Published 29/04/2025, 15:18
Stifel cuts Roper Industries target to $650, maintains Buy rating

On Tuesday, Stifel analysts adjusted their stance on Roper Industries (NASDAQ:ROP), reducing the price target to $650 from the previous $685 while retaining a Buy rating on the stock. The firm’s analysts highlighted Roper’s strong performance in the first quarter, with revenue growth of 12% year-over-year and a 5% organic increase, aligning with market expectations. The earnings per share (EPS) also surpassed forecasts, bolstered by margin expansion in the Technology Enabled Products (TEP) segment. According to InvestingPro data, Roper maintains strong profitability with a 69.3% gross margin and has achieved impressive revenue growth of 13.94% over the last twelve months.

Roper’s management has revised its full-year 2025 (FY25) revenue growth outlook upwards to 12% from an earlier estimate of 10%, following the successful acquisition of CentralReach. This upgrade comes despite the organic growth projections remaining steady at 6-7%. The company has also increased its FY25 diluted earnings per share (DEPS) guidance by $0.20 per share, even after accounting for a $0.15 per share dilution resulting from the CentralReach deal. With a market capitalization of $59.75 billion and a track record of raising dividends for 11 consecutive years, Roper demonstrates strong financial stability. For deeper insights into Roper’s valuation and growth metrics, check out the comprehensive analysis available on InvestingPro, which features 12 additional exclusive tips about the company.

The report from Stifel also noted Roper’s strong position in terms of mergers and acquisitions (M&A) potential, with over $5 billion in liquidity. This financial capability is seen as a key factor in Roper’s strategy to acquire unique software assets, which is particularly pertinent as private equity firms may turn to sales in light of a stagnant initial public offering (IPO) market.

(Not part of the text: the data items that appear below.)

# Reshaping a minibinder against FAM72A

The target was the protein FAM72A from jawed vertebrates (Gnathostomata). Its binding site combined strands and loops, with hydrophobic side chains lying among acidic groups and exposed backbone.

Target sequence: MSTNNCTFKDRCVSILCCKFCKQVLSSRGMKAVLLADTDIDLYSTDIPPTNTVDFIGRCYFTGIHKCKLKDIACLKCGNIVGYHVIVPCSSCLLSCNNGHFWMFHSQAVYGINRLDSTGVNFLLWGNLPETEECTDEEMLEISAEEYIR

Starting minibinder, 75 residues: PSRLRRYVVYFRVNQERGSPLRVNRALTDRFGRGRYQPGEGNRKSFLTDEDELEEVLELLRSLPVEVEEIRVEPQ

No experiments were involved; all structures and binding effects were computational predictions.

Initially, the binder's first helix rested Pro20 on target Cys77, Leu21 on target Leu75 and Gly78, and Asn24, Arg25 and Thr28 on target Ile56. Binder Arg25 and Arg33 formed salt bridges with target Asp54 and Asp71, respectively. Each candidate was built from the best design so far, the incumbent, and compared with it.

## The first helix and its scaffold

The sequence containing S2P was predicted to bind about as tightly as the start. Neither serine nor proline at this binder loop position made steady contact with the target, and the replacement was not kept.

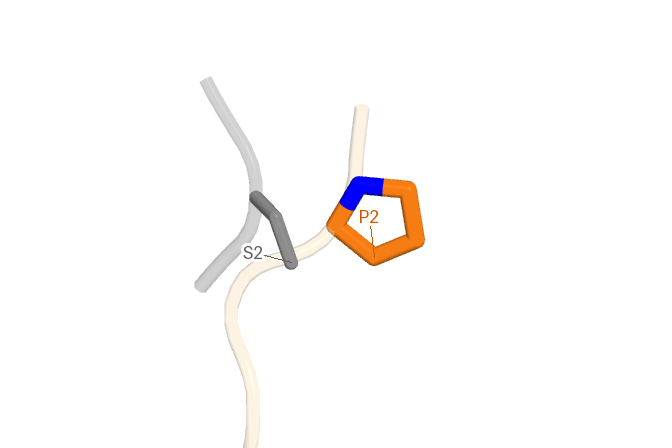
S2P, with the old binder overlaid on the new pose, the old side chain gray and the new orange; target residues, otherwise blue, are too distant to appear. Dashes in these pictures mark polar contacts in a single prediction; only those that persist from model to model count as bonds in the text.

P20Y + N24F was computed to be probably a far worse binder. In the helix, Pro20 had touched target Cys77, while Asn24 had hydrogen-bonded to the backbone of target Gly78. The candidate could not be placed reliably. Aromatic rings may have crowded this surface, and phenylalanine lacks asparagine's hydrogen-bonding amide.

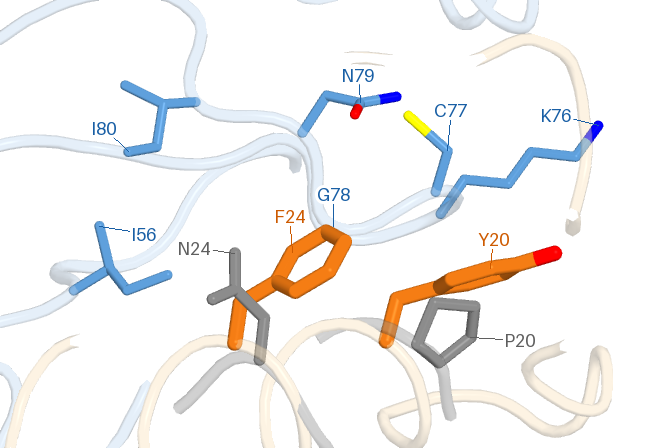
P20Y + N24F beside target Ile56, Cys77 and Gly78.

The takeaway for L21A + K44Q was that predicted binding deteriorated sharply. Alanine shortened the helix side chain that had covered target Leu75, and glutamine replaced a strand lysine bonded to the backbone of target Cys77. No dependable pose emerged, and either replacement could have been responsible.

Stifel’s analysts believe that Roper Industries presents a stable investment opportunity amidst current market volatility, thanks to its consistent track record of compounding free-cash-flow and a diversified and resilient business model. The revised price target of $650 is based on an approximate 26 times the estimated 2026 price to free-cash-flow (P/FCF) ratio, taking into account the broader market’s multiple compression.

In other recent news, Roper Technologies Inc. reported strong financial results for the first quarter of 2025, surpassing earnings per share (EPS) expectations with a result of $4.78, slightly above the forecasted $4.74. The company recorded a total revenue of $1.9 billion, reflecting a 12% year-over-year growth, and increased its full-year revenue guidance from 10% to 12%. Additionally, Roper Technologies completed a significant acquisition of Central Reach for $1.65 billion, which is expected to contribute to its growth trajectory. Despite these positive developments, the company’s stock experienced a 1.34% decline in pre-market trading, possibly due to broader market conditions and concerns over acquisition costs.

Analysts have noted that Roper’s strategic focus on recurring software revenues and high retention rates has bolstered its financial performance. The acquisition of Central Reach is anticipated to enhance Roper’s software offerings, with Central Reach projected to deliver around $175 million in revenue and $75 million in EBITDA by mid-2026. The company has also raised its full-year EPS guidance, expecting adjusted EPS to range between $4.80 and $4.84 for the second quarter. Roper Technologies continues to explore further merger and acquisition opportunities, with over $5 billion available for capital deployment over the next twelve months.